§ Work to complete: Give back every record word for word, but keep the pictures out.

§ Provided records:
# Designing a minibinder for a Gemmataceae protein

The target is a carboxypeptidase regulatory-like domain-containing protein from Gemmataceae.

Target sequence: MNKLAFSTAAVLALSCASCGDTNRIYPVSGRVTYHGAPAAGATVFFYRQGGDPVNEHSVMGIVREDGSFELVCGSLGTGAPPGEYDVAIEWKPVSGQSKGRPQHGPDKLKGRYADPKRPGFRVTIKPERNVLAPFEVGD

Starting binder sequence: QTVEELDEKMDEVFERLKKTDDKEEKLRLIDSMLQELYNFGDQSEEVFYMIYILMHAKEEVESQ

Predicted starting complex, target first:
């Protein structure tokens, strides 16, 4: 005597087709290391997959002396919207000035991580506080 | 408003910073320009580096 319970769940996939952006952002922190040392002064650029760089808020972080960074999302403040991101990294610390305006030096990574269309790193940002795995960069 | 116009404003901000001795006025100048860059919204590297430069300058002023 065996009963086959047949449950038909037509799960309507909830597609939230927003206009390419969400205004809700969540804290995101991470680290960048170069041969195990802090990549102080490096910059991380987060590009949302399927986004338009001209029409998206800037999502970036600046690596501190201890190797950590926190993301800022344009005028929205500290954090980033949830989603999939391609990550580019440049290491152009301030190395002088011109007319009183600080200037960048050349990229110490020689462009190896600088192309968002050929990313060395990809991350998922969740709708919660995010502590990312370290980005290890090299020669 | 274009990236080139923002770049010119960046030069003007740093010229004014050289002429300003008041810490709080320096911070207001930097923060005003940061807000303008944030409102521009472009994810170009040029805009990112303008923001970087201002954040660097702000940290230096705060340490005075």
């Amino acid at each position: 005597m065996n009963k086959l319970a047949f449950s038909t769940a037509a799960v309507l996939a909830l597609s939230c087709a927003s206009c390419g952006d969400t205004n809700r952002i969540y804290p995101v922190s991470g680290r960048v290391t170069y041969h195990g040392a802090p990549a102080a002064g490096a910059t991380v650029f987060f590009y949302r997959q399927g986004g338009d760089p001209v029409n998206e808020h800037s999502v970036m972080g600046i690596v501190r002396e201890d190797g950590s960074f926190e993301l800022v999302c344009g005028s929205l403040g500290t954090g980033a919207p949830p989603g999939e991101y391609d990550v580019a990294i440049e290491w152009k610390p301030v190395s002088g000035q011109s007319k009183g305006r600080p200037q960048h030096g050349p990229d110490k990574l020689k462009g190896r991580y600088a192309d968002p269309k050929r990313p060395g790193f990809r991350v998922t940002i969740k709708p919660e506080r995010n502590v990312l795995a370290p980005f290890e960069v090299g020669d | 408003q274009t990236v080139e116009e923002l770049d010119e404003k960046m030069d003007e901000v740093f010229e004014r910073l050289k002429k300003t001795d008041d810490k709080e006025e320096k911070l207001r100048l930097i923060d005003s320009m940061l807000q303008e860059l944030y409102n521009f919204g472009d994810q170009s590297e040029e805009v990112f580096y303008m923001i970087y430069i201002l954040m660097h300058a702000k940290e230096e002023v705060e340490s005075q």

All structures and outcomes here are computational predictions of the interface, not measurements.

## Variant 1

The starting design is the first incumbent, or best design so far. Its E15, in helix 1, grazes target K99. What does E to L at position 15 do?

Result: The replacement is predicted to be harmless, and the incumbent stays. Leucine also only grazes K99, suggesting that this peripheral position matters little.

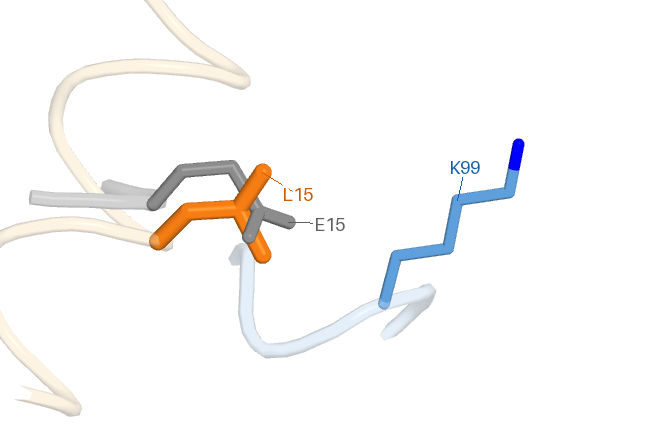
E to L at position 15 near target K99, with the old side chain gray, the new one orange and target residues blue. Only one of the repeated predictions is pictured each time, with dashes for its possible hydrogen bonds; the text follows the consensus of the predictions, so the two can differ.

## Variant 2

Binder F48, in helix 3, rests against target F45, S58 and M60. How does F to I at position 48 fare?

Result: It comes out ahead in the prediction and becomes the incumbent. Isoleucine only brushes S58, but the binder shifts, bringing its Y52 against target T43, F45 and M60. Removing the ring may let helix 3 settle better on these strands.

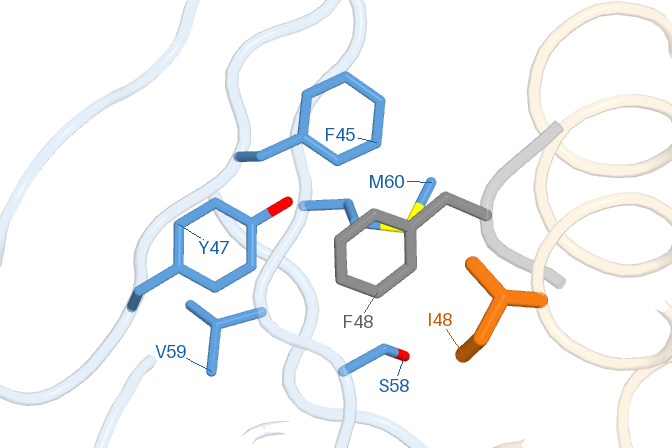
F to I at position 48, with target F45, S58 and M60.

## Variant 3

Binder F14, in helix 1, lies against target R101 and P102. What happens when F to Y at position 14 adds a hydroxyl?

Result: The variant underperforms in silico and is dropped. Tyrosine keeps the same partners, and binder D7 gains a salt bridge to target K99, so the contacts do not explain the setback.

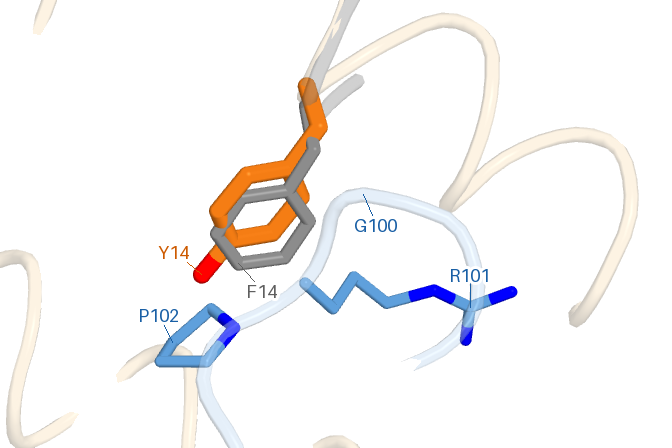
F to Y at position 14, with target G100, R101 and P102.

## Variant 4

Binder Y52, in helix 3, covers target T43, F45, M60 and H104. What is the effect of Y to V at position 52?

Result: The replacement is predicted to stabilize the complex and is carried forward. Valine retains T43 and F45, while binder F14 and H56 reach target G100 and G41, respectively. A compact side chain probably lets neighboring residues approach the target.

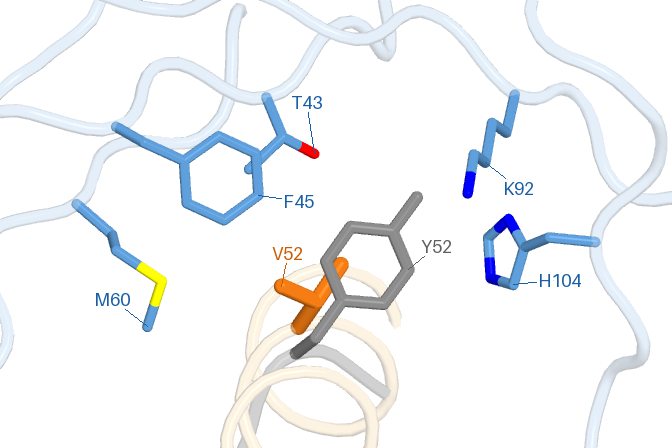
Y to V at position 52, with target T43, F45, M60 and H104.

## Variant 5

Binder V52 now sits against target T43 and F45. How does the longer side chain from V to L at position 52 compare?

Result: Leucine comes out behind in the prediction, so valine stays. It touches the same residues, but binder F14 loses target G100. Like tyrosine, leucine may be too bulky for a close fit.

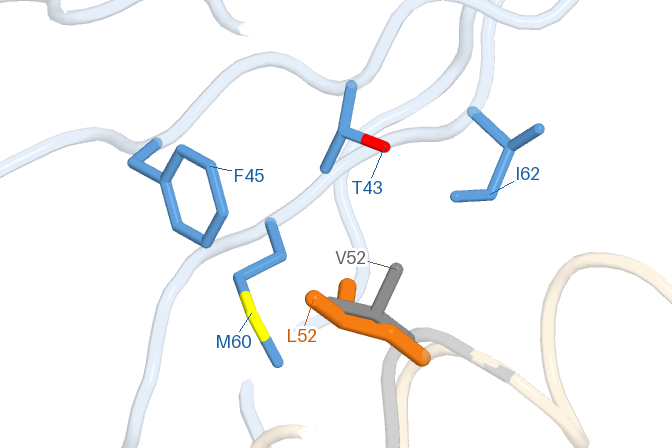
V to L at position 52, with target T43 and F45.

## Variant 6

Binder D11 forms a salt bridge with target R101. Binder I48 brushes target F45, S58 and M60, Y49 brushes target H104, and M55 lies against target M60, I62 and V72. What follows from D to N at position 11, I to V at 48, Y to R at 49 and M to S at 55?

§ Output for this task:
# Designing a minibinder for a Gemmataceae protein

The target is a carboxypeptidase regulatory-like domain-containing protein from Gemmataceae.

Target sequence: MNKLAFSTAAVLALSCASCGDTNRIYPVSGRVTYHGAPAAGATVFFYRQGGDPVNEHSVMGIVREDGSFELVCGSLGTGAPPGEYDVAIEWKPVSGQSKGRPQHGPDKLKGRYADPKRPGFRVTIKPERNVLAPFEVGD

Starting binder sequence: QTVEELDEKMDEVFERLKKTDDKEEKLRLIDSMLQELYNFGDQSEEVFYMIYILMHAKEEVESQ

Predicted starting complex, target first:
């Protein structure tokens, strides 16, 4: 005597087709290391997959002396919207000035991580506080 | 408003910073320009580096 319970769940996939952006952002922190040392002064650029760089808020972080960074999302403040991101990294610390305006030096990574269309790193940002795995960069 | 116009404003901000001795006025100048860059919204590297430069300058002023 065996009963086959047949449950038909037509799960309507909830597609939230927003206009390419969400205004809700969540804290995101991470680290960048170069041969195990802090990549102080490096910059991380987060590009949302399927986004338009001209029409998206800037999502970036600046690596501190201890190797950590926190993301800022344009005028929205500290954090980033949830989603999939391609990550580019440049290491152009301030190395002088011109007319009183600080200037960048050349990229110490020689462009190896600088192309968002050929990313060395990809991350998922969740709708919660995010502590990312370290980005290890090299020669 | 274009990236080139923002770049010119960046030069003007740093010229004014050289002429300003008041810490709080320096911070207001930097923060005003940061807000303008944030409102521009472009994810170009040029805009990112303008923001970087201002954040660097702000940290230096705060340490005075």
């Amino acid at each position: 005597m065996n009963k086959l319970a047949f449950s038909t769940a037509a799960v309507l996939a909830l597609s939230c087709a927003s206009c390419g952006d969400t205004n809700r952002i969540y804290p995101v922190s991470g680290r960048v290391t170069y041969h195990g040392a802090p990549a102080a002064g490096a910059t991380v650029f987060f590009y949302r997959q399927g986004g338009d760089p001209v029409n998206e808020h800037s999502v970036m972080g600046i690596v501190r002396e201890d190797g950590s960074f926190e993301l800022v999302c344009g005028s929205l403040g500290t954090g980033a919207p949830p989603g999939e991101y391609d990550v580019a990294i440049e290491w152009k610390p301030v190395s002088g000035q011109s007319k009183g305006r600080p200037q960048h030096g050349p990229d110490k990574l020689k462009g190896r991580y600088a192309d968002p269309k050929r990313p060395g790193f990809r991350v998922t940002i969740k709708p919660e506080r995010n502590v990312l795995a370290p980005f290890e960069v090299g020669d | 408003q274009t990236v080139e116009e923002l770049d010119e404003k960046m030069d003007e901000v740093f010229e004014r910073l050289k002429k300003t001795d008041d810490k709080e006025e320096k911070l207001r100048l930097i923060d005003s320009m940061l807000q303008e860059l944030y409102n521009f919204g472009d994810q170009s590297e040029e805009v990112f580096y303008m923001i970087y430069i201002l954040m660097h300058a702000k940290e230096e002023v705060e340490s005075q």

All structures and outcomes here are computational predictions of the interface, not measurements.

## Variant 1

The starting design is the first incumbent, or best design so far. Its E15, in helix 1, grazes target K99. What does E to L at position 15 do?

Result: The replacement is predicted to be harmless, and the incumbent stays. Leucine also only grazes K99, suggesting that this peripheral position matters little.

E to L at position 15 near target K99, with the old side chain gray, the new one orange and target residues blue. Only one of the repeated predictions is pictured each time, with dashes for its possible hydrogen bonds; the text follows the consensus of the predictions, so the two can differ.

## Variant 2

Binder F48, in helix 3, rests against target F45, S58 and M60. How does F to I at position 48 fare?

Result: It comes out ahead in the prediction and becomes the incumbent. Isoleucine only brushes S58, but the binder shifts, bringing its Y52 against target T43, F45 and M60. Removing the ring may let helix 3 settle better on these strands.

F to I at position 48, with target F45, S58 and M60.

## Variant 3

Binder F14, in helix 1, lies against target R101 and P102. What happens when F to Y at position 14 adds a hydroxyl?

Result: The variant underperforms in silico and is dropped. Tyrosine keeps the same partners, and binder D7 gains a salt bridge to target K99, so the contacts do not explain the setback.

F to Y at position 14, with target G100, R101 and P102.

## Variant 4

Binder Y52, in helix 3, covers target T43, F45, M60 and H104. What is the effect of Y to V at position 52?

Result: The replacement is predicted to stabilize the complex and is carried forward. Valine retains T43 and F45, while binder F14 and H56 reach target G100 and G41, respectively. A compact side chain probably lets neighboring residues approach the target.

Y to V at position 52, with target T43, F45, M60 and H104.

## Variant 5

Binder V52 now sits against target T43 and F45. How does the longer side chain from V to L at position 52 compare?

Result: Leucine comes out behind in the prediction, so valine stays. It touches the same residues, but binder F14 loses target G100. Like tyrosine, leucine may be too bulky for a close fit.

V to L at position 52, with target T43 and F45.

## Variant 6

Binder D11 forms a salt bridge with target R101. Binder I48 brushes target F45, S58 and M60, Y49 brushes target H104, and M55 lies against target M60, I62 and V72. What follows from D to N at position 11, I to V at 48, Y to R at 49 and M to S at 55?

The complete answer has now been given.